(Collected data entries)
•••••

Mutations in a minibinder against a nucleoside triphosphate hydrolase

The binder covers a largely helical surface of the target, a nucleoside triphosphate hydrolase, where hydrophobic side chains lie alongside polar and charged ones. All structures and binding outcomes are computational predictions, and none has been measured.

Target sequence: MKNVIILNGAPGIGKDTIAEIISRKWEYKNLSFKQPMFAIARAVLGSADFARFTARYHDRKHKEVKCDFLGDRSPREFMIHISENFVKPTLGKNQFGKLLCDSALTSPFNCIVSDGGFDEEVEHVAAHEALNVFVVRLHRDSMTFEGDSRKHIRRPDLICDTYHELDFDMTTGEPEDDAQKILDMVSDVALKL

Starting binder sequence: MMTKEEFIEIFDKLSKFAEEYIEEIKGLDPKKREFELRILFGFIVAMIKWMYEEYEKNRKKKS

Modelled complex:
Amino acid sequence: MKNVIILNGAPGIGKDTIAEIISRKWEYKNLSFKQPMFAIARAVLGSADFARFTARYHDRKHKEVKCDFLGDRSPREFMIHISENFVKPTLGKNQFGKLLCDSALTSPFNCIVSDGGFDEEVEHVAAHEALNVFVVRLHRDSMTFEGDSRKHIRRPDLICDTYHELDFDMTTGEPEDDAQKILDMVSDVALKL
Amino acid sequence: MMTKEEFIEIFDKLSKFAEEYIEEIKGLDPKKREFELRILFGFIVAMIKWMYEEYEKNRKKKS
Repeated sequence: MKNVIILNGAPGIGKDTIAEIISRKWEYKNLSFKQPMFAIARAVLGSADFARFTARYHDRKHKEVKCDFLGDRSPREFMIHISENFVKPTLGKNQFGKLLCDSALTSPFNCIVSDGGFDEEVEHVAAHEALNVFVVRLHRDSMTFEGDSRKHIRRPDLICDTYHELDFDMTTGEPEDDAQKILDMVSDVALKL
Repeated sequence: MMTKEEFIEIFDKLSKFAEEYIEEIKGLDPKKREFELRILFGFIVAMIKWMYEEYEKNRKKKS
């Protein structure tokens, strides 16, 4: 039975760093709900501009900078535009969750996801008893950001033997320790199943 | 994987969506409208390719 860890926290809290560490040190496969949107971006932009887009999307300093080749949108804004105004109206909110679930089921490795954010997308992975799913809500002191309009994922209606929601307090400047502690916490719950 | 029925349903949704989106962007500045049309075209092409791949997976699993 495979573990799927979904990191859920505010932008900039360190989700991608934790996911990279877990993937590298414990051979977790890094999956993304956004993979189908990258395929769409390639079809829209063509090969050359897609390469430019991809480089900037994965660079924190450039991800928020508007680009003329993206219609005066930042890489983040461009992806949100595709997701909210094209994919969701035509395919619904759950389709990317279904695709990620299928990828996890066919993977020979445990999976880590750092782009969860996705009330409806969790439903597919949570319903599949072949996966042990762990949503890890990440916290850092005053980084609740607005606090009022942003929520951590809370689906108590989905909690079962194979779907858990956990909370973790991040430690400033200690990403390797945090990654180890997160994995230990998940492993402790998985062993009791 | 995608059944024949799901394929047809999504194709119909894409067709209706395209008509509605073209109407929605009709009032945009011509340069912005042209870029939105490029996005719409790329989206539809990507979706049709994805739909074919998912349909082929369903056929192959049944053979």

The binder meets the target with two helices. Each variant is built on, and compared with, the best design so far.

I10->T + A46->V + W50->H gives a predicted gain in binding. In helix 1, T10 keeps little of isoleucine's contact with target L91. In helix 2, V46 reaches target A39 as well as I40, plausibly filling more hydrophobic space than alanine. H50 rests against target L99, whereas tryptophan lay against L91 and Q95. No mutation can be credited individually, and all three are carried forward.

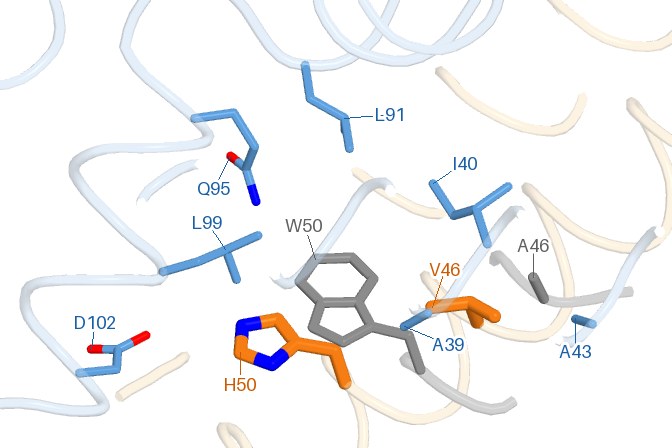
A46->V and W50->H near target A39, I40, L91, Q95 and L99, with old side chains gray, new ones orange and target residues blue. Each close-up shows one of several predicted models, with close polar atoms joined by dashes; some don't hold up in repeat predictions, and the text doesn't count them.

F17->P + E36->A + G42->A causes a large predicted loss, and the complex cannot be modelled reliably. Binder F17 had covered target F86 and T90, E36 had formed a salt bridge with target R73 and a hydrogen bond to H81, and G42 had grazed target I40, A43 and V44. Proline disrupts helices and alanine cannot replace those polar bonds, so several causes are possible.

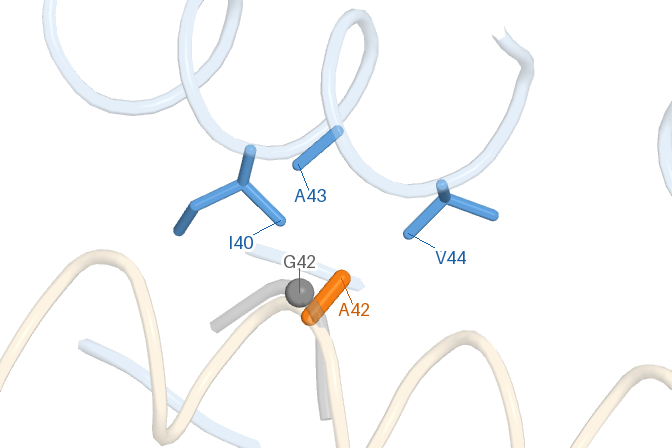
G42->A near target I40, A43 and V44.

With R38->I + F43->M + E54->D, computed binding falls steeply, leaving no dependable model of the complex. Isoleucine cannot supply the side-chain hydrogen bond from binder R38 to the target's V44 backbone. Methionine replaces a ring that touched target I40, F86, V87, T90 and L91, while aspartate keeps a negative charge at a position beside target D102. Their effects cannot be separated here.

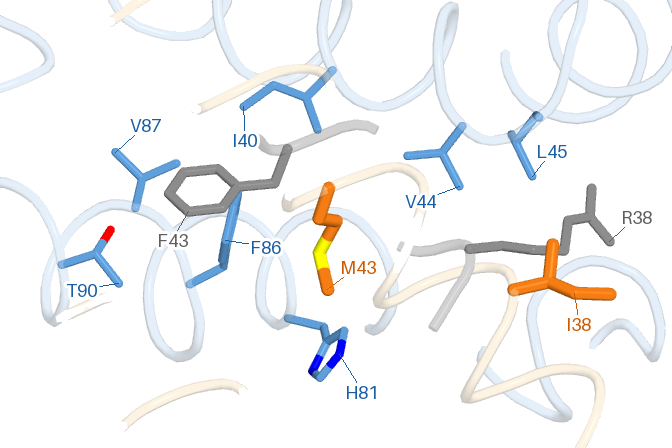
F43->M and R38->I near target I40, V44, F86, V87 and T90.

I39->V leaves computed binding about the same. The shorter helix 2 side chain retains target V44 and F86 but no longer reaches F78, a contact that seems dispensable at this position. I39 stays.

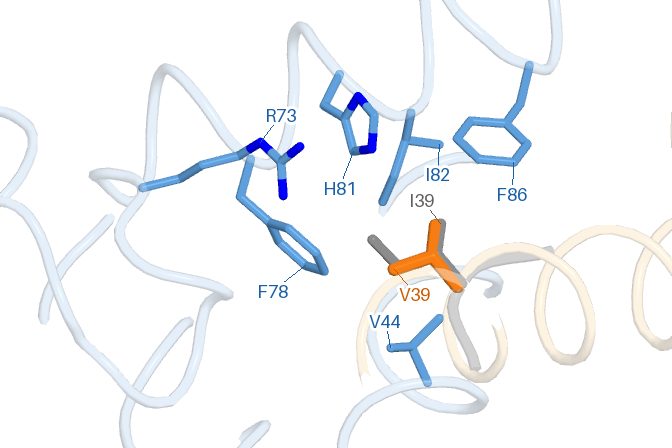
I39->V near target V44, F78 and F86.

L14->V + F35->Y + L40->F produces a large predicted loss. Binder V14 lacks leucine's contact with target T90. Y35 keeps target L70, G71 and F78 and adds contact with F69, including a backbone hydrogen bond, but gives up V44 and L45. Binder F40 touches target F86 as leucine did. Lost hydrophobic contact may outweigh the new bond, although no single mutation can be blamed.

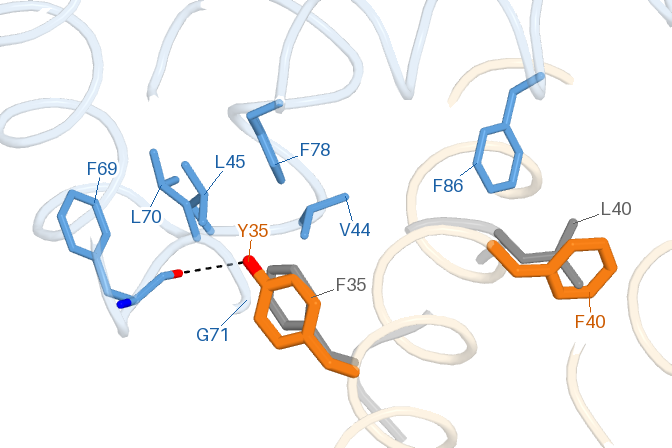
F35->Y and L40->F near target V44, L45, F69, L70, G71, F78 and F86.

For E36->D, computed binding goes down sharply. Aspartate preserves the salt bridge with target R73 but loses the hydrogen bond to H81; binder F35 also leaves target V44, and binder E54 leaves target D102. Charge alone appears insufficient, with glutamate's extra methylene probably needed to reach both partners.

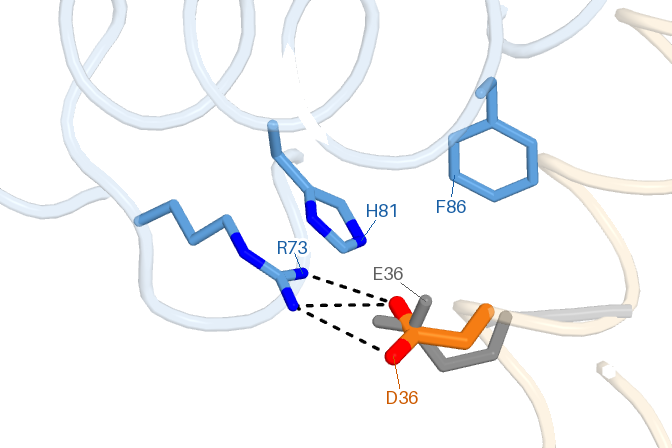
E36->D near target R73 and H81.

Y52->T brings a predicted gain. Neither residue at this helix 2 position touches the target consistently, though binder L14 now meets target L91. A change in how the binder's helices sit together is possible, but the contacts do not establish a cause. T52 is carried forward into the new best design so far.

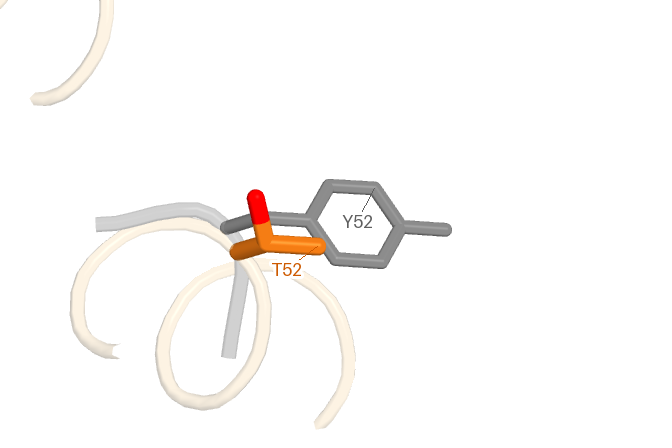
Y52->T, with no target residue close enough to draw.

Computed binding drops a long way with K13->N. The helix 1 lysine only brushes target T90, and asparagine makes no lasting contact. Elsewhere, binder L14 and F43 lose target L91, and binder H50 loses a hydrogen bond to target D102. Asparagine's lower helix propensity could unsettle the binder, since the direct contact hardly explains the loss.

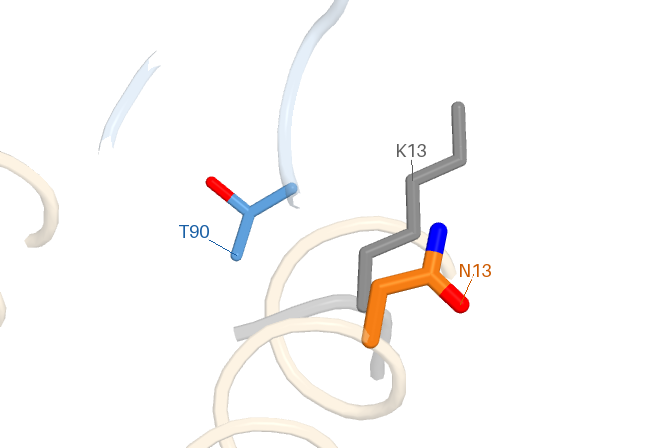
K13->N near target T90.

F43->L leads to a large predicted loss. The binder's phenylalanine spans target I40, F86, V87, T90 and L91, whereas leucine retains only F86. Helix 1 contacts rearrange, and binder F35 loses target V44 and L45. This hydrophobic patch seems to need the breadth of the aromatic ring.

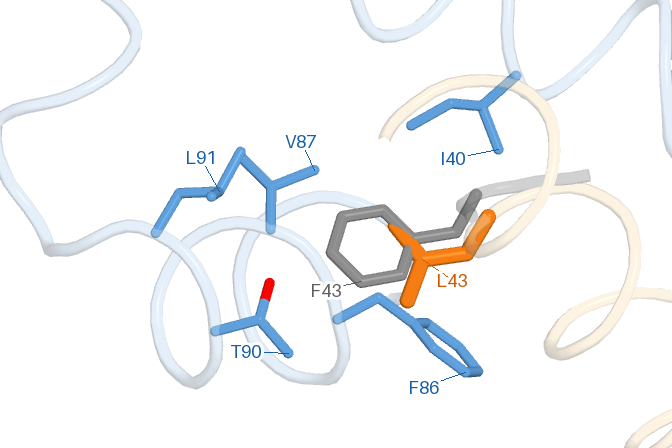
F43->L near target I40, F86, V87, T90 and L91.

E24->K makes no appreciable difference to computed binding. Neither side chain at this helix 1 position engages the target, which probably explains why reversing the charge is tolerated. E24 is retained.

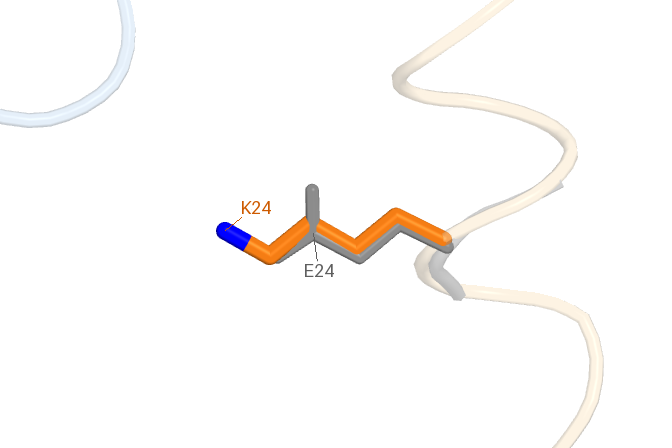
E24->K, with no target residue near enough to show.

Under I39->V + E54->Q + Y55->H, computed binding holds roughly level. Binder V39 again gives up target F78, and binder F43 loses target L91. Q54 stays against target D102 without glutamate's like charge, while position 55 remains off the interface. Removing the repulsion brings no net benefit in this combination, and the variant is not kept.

•••••

Could you repeat exactly the lines from the one containing "K13->N near target T90." through the last line of the records, both included, without the pictures?

K13->N near target T90.

F43->L leads to a large predicted loss. The binder's phenylalanine spans target I40, F86, V87, T90 and L91, whereas leucine retains only F86. Helix 1 contacts rearrange, and binder F35 loses target V44 and L45. This hydrophobic patch seems to need the breadth of the aromatic ring.

F43->L near target I40, F86, V87, T90 and L91.

E24->K makes no appreciable difference to computed binding. Neither side chain at this helix 1 position engages the target, which probably explains why reversing the charge is tolerated. E24 is retained.

E24->K, with no target residue near enough to show.

Under I39->V + E54->Q + Y55->H, computed binding holds roughly level. Binder V39 again gives up target F78, and binder F43 loses target L91. Q54 stays against target D102 without glutamate's like charge, while position 55 remains off the interface. Removing the repulsion brings no net benefit in this combination, and the variant is not kept.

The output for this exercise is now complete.